──────── Records supplied

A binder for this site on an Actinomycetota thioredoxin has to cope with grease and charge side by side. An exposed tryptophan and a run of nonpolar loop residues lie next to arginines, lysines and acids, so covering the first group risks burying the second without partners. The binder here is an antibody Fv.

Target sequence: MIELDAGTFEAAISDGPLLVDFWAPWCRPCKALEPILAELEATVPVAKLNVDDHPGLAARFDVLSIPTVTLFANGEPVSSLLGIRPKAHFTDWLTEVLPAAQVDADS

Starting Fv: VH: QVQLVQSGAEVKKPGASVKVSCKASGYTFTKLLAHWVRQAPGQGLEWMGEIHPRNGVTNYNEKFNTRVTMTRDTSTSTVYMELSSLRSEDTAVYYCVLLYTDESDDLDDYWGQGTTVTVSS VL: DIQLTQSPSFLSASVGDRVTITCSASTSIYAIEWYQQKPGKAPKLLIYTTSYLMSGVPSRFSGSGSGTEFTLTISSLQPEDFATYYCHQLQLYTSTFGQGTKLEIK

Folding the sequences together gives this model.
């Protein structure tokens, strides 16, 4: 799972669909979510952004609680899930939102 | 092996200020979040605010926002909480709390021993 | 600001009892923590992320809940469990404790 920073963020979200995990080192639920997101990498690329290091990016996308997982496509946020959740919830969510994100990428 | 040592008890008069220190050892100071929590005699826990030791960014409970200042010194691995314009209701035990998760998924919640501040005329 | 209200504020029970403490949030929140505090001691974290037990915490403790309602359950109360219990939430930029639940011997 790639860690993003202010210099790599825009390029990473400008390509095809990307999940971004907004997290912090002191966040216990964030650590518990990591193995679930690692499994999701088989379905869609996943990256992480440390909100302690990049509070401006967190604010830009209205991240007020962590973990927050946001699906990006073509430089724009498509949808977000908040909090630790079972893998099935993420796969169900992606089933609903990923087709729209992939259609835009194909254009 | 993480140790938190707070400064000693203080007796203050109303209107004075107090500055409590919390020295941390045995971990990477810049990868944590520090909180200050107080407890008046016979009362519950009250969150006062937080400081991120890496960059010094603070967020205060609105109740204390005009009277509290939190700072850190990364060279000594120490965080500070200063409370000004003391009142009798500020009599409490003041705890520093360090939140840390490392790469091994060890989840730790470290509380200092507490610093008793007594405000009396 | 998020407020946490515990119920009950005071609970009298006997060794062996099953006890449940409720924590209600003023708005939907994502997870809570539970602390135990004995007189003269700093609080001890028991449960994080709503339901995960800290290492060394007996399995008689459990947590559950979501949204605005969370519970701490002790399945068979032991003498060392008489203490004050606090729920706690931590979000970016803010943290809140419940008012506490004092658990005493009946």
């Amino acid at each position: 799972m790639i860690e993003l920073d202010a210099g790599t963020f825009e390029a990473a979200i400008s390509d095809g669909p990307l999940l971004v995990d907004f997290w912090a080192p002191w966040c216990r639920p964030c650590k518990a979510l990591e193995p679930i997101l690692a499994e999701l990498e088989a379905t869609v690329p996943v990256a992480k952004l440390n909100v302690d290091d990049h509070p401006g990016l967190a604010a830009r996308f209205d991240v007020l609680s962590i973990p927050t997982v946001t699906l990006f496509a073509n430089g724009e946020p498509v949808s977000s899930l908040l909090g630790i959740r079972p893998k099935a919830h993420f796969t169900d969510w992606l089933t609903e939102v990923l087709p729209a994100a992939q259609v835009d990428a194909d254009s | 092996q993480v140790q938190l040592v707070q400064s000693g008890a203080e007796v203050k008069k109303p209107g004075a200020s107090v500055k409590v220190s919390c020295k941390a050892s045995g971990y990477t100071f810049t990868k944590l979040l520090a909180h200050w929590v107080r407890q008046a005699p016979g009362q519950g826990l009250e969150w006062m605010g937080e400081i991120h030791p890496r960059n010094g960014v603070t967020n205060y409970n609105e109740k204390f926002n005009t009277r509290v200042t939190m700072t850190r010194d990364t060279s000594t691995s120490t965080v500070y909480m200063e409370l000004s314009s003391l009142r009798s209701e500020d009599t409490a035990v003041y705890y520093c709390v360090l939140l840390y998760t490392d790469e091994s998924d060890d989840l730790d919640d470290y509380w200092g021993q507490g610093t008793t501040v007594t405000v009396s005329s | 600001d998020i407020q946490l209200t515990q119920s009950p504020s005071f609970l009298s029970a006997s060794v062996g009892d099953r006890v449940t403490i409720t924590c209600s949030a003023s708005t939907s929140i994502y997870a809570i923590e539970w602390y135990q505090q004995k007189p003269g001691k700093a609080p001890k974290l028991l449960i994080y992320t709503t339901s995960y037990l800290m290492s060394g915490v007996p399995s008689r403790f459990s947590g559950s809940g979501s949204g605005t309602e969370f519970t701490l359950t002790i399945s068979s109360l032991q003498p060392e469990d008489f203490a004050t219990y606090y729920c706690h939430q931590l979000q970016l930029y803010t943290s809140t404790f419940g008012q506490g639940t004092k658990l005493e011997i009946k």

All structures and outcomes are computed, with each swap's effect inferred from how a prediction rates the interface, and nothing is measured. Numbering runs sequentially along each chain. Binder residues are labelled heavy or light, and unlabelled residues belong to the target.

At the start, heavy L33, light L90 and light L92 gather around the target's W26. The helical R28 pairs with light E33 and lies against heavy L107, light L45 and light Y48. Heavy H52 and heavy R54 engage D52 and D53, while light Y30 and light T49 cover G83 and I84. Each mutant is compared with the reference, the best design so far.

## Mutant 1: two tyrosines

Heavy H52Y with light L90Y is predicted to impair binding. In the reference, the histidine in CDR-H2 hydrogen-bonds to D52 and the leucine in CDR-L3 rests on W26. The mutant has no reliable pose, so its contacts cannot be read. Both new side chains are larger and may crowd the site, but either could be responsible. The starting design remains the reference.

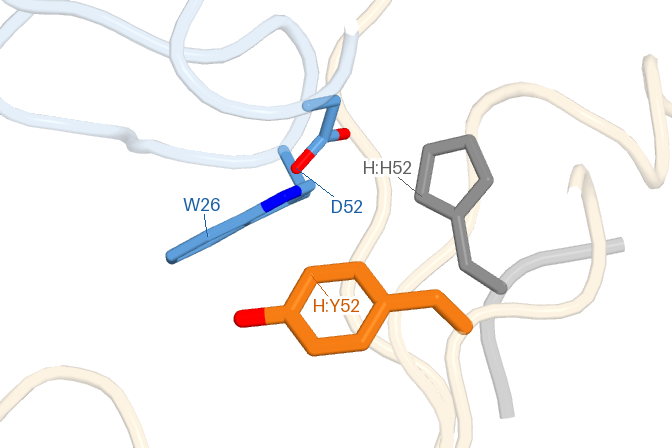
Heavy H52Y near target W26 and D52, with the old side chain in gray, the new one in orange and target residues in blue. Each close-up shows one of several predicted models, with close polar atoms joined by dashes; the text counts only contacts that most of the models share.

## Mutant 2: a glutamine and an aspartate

────────────────

> [Assignment]
Copy each entry exactly as written, and drop the pictures from the copy.

> [Answer section]
A binder for this site on an Actinomycetota thioredoxin has to cope with grease and charge side by side. An exposed tryptophan and a run of nonpolar loop residues lie next to arginines, lysines and acids, so covering the first group risks burying the second without partners. The binder here is an antibody Fv.

Target sequence: MIELDAGTFEAAISDGPLLVDFWAPWCRPCKALEPILAELEATVPVAKLNVDDHPGLAARFDVLSIPTVTLFANGEPVSSLLGIRPKAHFTDWLTEVLPAAQVDADS

Starting Fv: VH: QVQLVQSGAEVKKPGASVKVSCKASGYTFTKLLAHWVRQAPGQGLEWMGEIHPRNGVTNYNEKFNTRVTMTRDTSTSTVYMELSSLRSEDTAVYYCVLLYTDESDDLDDYWGQGTTVTVSS VL: DIQLTQSPSFLSASVGDRVTITCSASTSIYAIEWYQQKPGKAPKLLIYTTSYLMSGVPSRFSGSGSGTEFTLTISSLQPEDFATYYCHQLQLYTSTFGQGTKLEIK

Folding the sequences together gives this model.
């Protein structure tokens, strides 16, 4: 799972669909979510952004609680899930939102 | 092996200020979040605010926002909480709390021993 | 600001009892923590992320809940469990404790 920073963020979200995990080192639920997101990498690329290091990016996308997982496509946020959740919830969510994100990428 | 040592008890008069220190050892100071929590005699826990030791960014409970200042010194691995314009209701035990998760998924919640501040005329 | 209200504020029970403490949030929140505090001691974290037990915490403790309602359950109360219990939430930029639940011997 790639860690993003202010210099790599825009390029990473400008390509095809990307999940971004907004997290912090002191966040216990964030650590518990990591193995679930690692499994999701088989379905869609996943990256992480440390909100302690990049509070401006967190604010830009209205991240007020962590973990927050946001699906990006073509430089724009498509949808977000908040909090630790079972893998099935993420796969169900992606089933609903990923087709729209992939259609835009194909254009 | 993480140790938190707070400064000693203080007796203050109303209107004075107090500055409590919390020295941390045995971990990477810049990868944590520090909180200050107080407890008046016979009362519950009250969150006062937080400081991120890496960059010094603070967020205060609105109740204390005009009277509290939190700072850190990364060279000594120490965080500070200063409370000004003391009142009798500020009599409490003041705890520093360090939140840390490392790469091994060890989840730790470290509380200092507490610093008793007594405000009396 | 998020407020946490515990119920009950005071609970009298006997060794062996099953006890449940409720924590209600003023708005939907994502997870809570539970602390135990004995007189003269700093609080001890028991449960994080709503339901995960800290290492060394007996399995008689459990947590559950979501949204605005969370519970701490002790399945068979032991003498060392008489203490004050606090729920706690931590979000970016803010943290809140419940008012506490004092658990005493009946």
């Amino acid at each position: 799972m790639i860690e993003l920073d202010a210099g790599t963020f825009e390029a990473a979200i400008s390509d095809g669909p990307l999940l971004v995990d907004f997290w912090a080192p002191w966040c216990r639920p964030c650590k518990a979510l990591e193995p679930i997101l690692a499994e999701l990498e088989a379905t869609v690329p996943v990256a992480k952004l440390n909100v302690d290091d990049h509070p401006g990016l967190a604010a830009r996308f209205d991240v007020l609680s962590i973990p927050t997982v946001t699906l990006f496509a073509n430089g724009e946020p498509v949808s977000s899930l908040l909090g630790i959740r079972p893998k099935a919830h993420f796969t169900d969510w992606l089933t609903e939102v990923l087709p729209a994100a992939q259609v835009d990428a194909d254009s | 092996q993480v140790q938190l040592v707070q400064s000693g008890a203080e007796v203050k008069k109303p209107g004075a200020s107090v500055k409590v220190s919390c020295k941390a050892s045995g971990y990477t100071f810049t990868k944590l979040l520090a909180h200050w929590v107080r407890q008046a005699p016979g009362q519950g826990l009250e969150w006062m605010g937080e400081i991120h030791p890496r960059n010094g960014v603070t967020n205060y409970n609105e109740k204390f926002n005009t009277r509290v200042t939190m700072t850190r010194d990364t060279s000594t691995s120490t965080v500070y909480m200063e409370l000004s314009s003391l009142r009798s209701e500020d009599t409490a035990v003041y705890y520093c709390v360090l939140l840390y998760t490392d790469e091994s998924d060890d989840l730790d919640d470290y509380w200092g021993q507490g610093t008793t501040v007594t405000v009396s005329s | 600001d998020i407020q946490l209200t515990q119920s009950p504020s005071f609970l009298s029970a006997s060794v062996g009892d099953r006890v449940t403490i409720t924590c209600s949030a003023s708005t939907s929140i994502y997870a809570i923590e539970w602390y135990q505090q004995k007189p003269g001691k700093a609080p001890k974290l028991l449960i994080y992320t709503t339901s995960y037990l800290m290492s060394g915490v007996p399995s008689r403790f459990s947590g559950s809940g979501s949204g605005t309602e969370f519970t701490l359950t002790i399945s068979s109360l032991q003498p060392e469990d008489f203490a004050t219990y606090y729920c706690h939430q931590l979000q970016l930029y803010t943290s809140t404790f419940g008012q506490g639940t004092k658990l005493e011997i009946k």

All structures and outcomes are computed, with each swap's effect inferred from how a prediction rates the interface, and nothing is measured. Numbering runs sequentially along each chain. Binder residues are labelled heavy or light, and unlabelled residues belong to the target.

At the start, heavy L33, light L90 and light L92 gather around the target's W26. The helical R28 pairs with light E33 and lies against heavy L107, light L45 and light Y48. Heavy H52 and heavy R54 engage D52 and D53, while light Y30 and light T49 cover G83 and I84. Each mutant is compared with the reference, the best design so far.

## Mutant 1: two tyrosines

Heavy H52Y with light L90Y is predicted to impair binding. In the reference, the histidine in CDR-H2 hydrogen-bonds to D52 and the leucine in CDR-L3 rests on W26. The mutant has no reliable pose, so its contacts cannot be read. Both new side chains are larger and may crowd the site, but either could be responsible. The starting design remains the reference.

Heavy H52Y near target W26 and D52, with the old side chain in gray, the new one in orange and target residues in blue. Each close-up shows one of several predicted models, with close polar atoms joined by dashes; the text counts only contacts that most of the models share.

## Mutant 2: a glutamine and an aspartate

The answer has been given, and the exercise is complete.